Il tutto legato ai soldi dei fondi europei, anche se l’ultima rottamazione con contributo Ue è avvenuta soltanto negli anni 2010-2011. Attualmente la possibilità di espianto dei vigneti non è infatti prevista dalle norme Ue, dev’essere autorizzata da Bruxelles e poi finanziata dai fondi nazionali.
Luca Rigotti, presidente del gruppo di lavoro Vino del Copa-Cogeca, in un’intervista ha parlato proprio della proposta in campo. “Per le aree dove la viticoltura non esprime valori significativi in termini qualitativi né economici per le comunità rurali, prevediamo un aiuto all’espianto definitivo per alleggerire l’offerta di un prodotto difficilmente commercializzabile”. L’ipotesi, continua il presidente, è quella di un espianto temporaneo con una durata minima di 3 anni estendibile fino a 8 per i vigneti “pregiati”. “Dopo i tre anni il viticoltore può ricorrere ai tradizionali aiuti per il reimpianto e la ristrutturazione, spostando da 6 a 8 anni dopo l’espianto il limite temporale per accedere ai programmi di aiuto – ha continuato ancora Luca Rigotti – Per gli anni non produttivi questi terreni potranno accedere agli Ecoschemi e alle misure agroambientali, per ristorare in parte il mancato reddito”.
Una situazione simile in Francia
Questa proposta non nasce dal nulla. Già in Francia il Governo aveva stanziato 230 milioni di euro per far fronte alle richieste della filiera vitivinicola, con una parte di questa destinata all’espianto di diversi ettari di vigneti. In particolare la zona più interessata è stata quella di Bordeaux e la parte meridionale dell’Esagono, con l’espianto di 9mila ettari di vigneti, il 9% dell’intera superficie vitata. Al tempo stesso, però, è stato varato un piano straordinario di ristrutturazione dei vigneti da 150 milioni di euro, che prevede anche la possibilità di espianto definitivo. Una pratica che potrebbe diventare prassi anche in paesi extra Ue, dalla California all’Australia.
Le reazioni alla proposta
La proposta degli espianti ha fatto storcere il naso a molti in Italia, soprattutto sul fronte dei produttori. Già al Vinitaly di quest’anno si era discusso del comparto della viticoltura che avrebbe protetto dallo spopolamento proprio le aree rurali, rappresentando un plus per la tutela del paesaggio. A dirlo una ricerca dell’Osservatorio Unione italiana vini svolta nei territori di Montalcino, Barolo e nell’area dell’Etna. Il CEEV, Comitato dei Vignaioli Europei, ha definito il vino come “una benedizione contro lo spopolamento rurale”.

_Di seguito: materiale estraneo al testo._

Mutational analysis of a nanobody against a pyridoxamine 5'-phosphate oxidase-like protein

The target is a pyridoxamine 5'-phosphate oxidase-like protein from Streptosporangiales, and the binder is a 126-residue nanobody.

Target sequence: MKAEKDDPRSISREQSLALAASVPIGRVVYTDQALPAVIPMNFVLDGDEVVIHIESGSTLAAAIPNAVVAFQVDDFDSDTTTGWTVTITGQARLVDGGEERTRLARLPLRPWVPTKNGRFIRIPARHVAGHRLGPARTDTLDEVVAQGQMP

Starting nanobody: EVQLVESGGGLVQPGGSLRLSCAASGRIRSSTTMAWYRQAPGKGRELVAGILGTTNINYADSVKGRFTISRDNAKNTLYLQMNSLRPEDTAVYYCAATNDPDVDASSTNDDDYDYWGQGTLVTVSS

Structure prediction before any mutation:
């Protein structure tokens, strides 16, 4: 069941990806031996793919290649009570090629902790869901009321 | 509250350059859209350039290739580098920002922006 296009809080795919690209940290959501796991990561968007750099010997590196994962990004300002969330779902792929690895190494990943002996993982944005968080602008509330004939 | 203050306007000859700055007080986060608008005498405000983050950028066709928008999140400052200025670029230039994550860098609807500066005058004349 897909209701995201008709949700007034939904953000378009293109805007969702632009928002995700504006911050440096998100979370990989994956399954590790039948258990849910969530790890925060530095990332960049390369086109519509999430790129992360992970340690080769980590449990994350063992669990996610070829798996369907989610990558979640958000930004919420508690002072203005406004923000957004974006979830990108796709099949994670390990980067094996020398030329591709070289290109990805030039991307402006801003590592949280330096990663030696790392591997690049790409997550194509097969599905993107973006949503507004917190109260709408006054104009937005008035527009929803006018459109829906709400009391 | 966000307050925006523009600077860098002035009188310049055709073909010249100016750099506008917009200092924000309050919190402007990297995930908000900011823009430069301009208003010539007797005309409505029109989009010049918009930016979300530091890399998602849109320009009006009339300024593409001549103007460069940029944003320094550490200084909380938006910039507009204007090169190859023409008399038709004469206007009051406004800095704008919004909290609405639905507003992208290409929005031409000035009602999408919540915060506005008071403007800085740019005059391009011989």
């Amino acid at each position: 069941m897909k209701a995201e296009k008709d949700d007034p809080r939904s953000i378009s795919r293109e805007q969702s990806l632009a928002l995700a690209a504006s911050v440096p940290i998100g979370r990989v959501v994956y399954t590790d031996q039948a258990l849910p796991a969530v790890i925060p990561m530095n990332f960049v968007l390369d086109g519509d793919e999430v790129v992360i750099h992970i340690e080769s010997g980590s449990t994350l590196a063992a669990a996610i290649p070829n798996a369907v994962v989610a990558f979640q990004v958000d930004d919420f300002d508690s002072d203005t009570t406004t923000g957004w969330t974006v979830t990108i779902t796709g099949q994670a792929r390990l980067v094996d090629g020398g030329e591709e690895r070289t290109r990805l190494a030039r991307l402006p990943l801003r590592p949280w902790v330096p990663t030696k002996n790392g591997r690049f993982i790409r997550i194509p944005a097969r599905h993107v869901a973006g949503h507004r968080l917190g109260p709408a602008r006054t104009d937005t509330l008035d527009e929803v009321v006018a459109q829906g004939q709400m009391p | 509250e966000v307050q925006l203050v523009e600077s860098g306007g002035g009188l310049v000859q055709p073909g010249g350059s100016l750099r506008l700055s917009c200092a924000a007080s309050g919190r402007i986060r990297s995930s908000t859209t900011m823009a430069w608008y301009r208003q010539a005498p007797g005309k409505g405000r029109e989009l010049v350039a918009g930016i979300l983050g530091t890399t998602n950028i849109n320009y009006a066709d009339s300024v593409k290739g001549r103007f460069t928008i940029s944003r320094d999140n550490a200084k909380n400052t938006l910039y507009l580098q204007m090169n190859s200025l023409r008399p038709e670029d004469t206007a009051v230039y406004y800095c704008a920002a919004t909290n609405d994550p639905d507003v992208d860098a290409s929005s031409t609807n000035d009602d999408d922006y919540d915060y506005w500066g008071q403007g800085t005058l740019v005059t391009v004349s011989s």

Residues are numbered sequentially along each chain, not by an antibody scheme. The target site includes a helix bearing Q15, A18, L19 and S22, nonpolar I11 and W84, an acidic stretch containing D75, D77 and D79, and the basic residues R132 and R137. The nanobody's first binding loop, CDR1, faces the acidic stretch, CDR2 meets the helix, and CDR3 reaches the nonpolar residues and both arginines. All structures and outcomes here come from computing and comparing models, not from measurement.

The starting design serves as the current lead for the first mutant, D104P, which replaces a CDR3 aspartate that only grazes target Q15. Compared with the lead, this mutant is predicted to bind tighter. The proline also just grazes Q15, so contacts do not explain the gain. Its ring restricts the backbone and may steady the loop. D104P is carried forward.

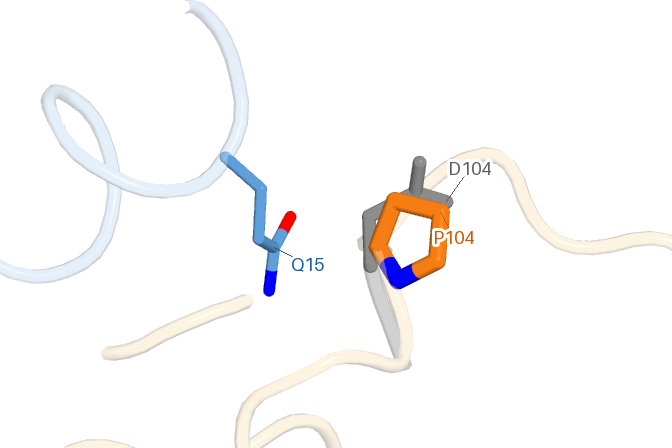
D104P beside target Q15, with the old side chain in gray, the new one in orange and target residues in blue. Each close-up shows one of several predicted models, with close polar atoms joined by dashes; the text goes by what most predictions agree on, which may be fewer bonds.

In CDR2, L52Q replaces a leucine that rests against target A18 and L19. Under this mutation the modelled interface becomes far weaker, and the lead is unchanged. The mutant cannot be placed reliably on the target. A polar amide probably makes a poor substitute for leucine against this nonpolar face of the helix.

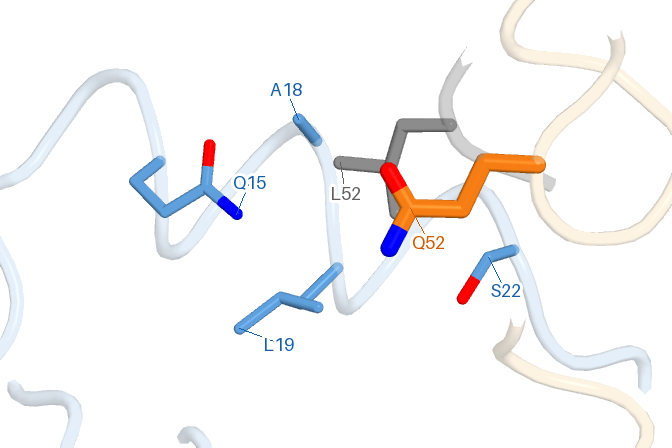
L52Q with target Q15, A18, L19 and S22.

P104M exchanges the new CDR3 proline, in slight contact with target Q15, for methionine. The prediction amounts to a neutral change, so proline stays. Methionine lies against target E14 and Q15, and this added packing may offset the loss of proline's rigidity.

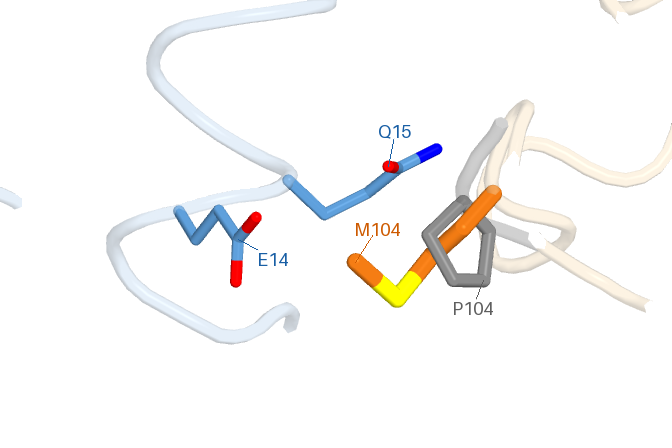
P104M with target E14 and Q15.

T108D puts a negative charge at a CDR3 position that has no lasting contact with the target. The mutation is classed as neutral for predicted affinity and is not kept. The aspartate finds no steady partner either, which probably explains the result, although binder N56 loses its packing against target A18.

Il concetto è stato ribadito anche da Lamberto Frescobaldi, presidente del consiglio nazionale di UIV (Unione italiana Vini). “Salvare il vigneto significa ripopolare le zone, togliere il vigneto significa tornare all’abbandono, chiediamo che un eventuale piano di abbandono dei vigneti possa essere considerato a condizione che siano esclusi i vigneti delle aree collinari e montane”. In merito alla questione dei fondi europei Frescobaldi ha ribadito che “oltre ad essere costati circa 3 miliardi di euro hanno favorito un progressivo spopolamento delle vigne in pianura”.
Contrario anche Federvini. La presidente Micaela Pallini richiede uno studio più approfondito “perché un vigneto non si può accendere e spegnere come una macchina, quello che chiediamo è che il sistema dovrebbe ragionare sul futuro, dove sta andando il mercato, così da poter aiutare l’agricoltore a piantare viti giuste”.
Anche Francesco Lollobrigida, ministro dell’agricoltura e della sovranità alimentare, non ha chiuso all’idea di “immaginare colture che sostituirebbero gli attuali vigneti”, ma ha anche ammesso che “ad oggi non c’è una richiesta in questo senso anche se si può lavorare per modulare una produzione di alta qualità”.